*What to work on:* Please restate, word for word, the lines below that begin at the one with "2. H:R105->H replaces" and end at the one with "H:A53->L with V41 and M45.". Leave out all other lines.

Dataset records
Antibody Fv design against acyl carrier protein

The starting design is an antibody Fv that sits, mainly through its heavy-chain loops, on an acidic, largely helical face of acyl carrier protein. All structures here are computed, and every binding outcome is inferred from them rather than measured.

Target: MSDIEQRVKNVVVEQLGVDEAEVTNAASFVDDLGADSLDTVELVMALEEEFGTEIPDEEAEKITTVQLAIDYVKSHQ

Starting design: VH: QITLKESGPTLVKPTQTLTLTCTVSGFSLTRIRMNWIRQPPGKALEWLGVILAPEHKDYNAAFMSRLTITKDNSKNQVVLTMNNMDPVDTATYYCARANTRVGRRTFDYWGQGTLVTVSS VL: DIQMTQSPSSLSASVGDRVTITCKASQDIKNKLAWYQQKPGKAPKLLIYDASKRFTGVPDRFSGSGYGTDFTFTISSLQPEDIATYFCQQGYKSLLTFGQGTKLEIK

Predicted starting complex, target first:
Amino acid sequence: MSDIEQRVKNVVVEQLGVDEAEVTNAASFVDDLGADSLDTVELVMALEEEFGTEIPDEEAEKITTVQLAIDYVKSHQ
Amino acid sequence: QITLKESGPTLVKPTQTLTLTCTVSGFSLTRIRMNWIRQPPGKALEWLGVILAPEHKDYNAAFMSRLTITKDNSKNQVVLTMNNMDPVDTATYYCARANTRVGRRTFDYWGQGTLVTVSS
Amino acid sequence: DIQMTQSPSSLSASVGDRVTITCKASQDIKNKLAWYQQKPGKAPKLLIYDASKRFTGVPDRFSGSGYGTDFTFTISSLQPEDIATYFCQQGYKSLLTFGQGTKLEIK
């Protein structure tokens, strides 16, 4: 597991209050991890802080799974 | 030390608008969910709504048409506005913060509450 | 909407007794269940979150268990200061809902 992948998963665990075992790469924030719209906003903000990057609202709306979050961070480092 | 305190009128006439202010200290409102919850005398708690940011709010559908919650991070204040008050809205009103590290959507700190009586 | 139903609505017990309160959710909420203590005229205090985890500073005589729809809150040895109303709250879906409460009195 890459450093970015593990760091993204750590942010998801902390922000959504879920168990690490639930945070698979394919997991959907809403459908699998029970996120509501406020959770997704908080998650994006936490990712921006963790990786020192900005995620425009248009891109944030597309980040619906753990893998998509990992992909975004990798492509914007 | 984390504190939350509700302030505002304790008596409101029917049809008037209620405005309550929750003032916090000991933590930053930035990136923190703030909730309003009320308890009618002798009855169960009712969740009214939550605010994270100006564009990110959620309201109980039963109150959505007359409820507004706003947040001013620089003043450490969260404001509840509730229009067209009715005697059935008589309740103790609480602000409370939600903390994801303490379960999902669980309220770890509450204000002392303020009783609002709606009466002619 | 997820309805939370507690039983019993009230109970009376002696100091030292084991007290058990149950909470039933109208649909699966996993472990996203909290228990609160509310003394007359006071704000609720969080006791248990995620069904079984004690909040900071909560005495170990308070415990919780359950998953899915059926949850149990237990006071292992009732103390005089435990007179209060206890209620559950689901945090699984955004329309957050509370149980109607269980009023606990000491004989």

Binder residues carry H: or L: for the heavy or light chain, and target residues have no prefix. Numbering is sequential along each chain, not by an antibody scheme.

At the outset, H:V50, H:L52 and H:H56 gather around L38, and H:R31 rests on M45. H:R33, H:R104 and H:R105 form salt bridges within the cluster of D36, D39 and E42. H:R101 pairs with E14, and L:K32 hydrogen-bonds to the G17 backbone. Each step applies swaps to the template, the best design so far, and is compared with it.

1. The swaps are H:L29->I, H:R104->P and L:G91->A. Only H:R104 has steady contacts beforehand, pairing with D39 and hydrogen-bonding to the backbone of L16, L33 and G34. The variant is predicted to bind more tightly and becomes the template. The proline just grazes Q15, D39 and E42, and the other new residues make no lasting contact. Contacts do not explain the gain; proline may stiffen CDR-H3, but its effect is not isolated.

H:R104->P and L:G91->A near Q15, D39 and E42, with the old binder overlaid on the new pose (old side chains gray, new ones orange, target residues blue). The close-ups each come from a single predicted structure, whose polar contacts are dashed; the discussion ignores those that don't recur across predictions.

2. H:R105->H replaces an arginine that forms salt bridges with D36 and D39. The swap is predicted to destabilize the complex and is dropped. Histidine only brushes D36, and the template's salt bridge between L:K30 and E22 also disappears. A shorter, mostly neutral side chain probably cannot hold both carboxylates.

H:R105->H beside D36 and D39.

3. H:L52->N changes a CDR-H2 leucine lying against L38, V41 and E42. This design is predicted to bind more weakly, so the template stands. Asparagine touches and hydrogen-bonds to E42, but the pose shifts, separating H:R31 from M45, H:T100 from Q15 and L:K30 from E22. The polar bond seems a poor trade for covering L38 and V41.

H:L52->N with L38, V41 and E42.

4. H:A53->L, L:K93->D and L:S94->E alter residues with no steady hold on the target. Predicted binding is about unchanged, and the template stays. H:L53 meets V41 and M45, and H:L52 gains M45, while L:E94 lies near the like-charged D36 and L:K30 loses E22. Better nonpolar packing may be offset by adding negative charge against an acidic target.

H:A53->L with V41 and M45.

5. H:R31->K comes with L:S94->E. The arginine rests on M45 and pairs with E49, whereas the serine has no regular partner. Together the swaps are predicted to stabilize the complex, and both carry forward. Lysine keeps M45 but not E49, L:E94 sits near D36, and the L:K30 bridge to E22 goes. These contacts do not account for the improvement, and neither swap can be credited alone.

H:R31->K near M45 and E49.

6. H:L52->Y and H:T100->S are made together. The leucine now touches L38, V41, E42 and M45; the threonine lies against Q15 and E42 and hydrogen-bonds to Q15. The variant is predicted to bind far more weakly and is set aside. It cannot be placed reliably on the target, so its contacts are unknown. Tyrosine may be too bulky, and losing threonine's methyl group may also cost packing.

*Your response:*
2. H:R105->H replaces an arginine that forms salt bridges with D36 and D39. The swap is predicted to destabilize the complex and is dropped. Histidine only brushes D36, and the template's salt bridge between L:K30 and E22 also disappears. A shorter, mostly neutral side chain probably cannot hold both carboxylates.

H:R105->H beside D36 and D39.

3. H:L52->N changes a CDR-H2 leucine lying against L38, V41 and E42. This design is predicted to bind more weakly, so the template stands. Asparagine touches and hydrogen-bonds to E42, but the pose shifts, separating H:R31 from M45, H:T100 from Q15 and L:K30 from E22. The polar bond seems a poor trade for covering L38 and V41.

H:L52->N with L38, V41 and E42.

4. H:A53->L, L:K93->D and L:S94->E alter residues with no steady hold on the target. Predicted binding is about unchanged, and the template stays. H:L53 meets V41 and M45, and H:L52 gains M45, while L:E94 lies near the like-charged D36 and L:K30 loses E22. Better nonpolar packing may be offset by adding negative charge against an acidic target.

H:A53->L with V41 and M45.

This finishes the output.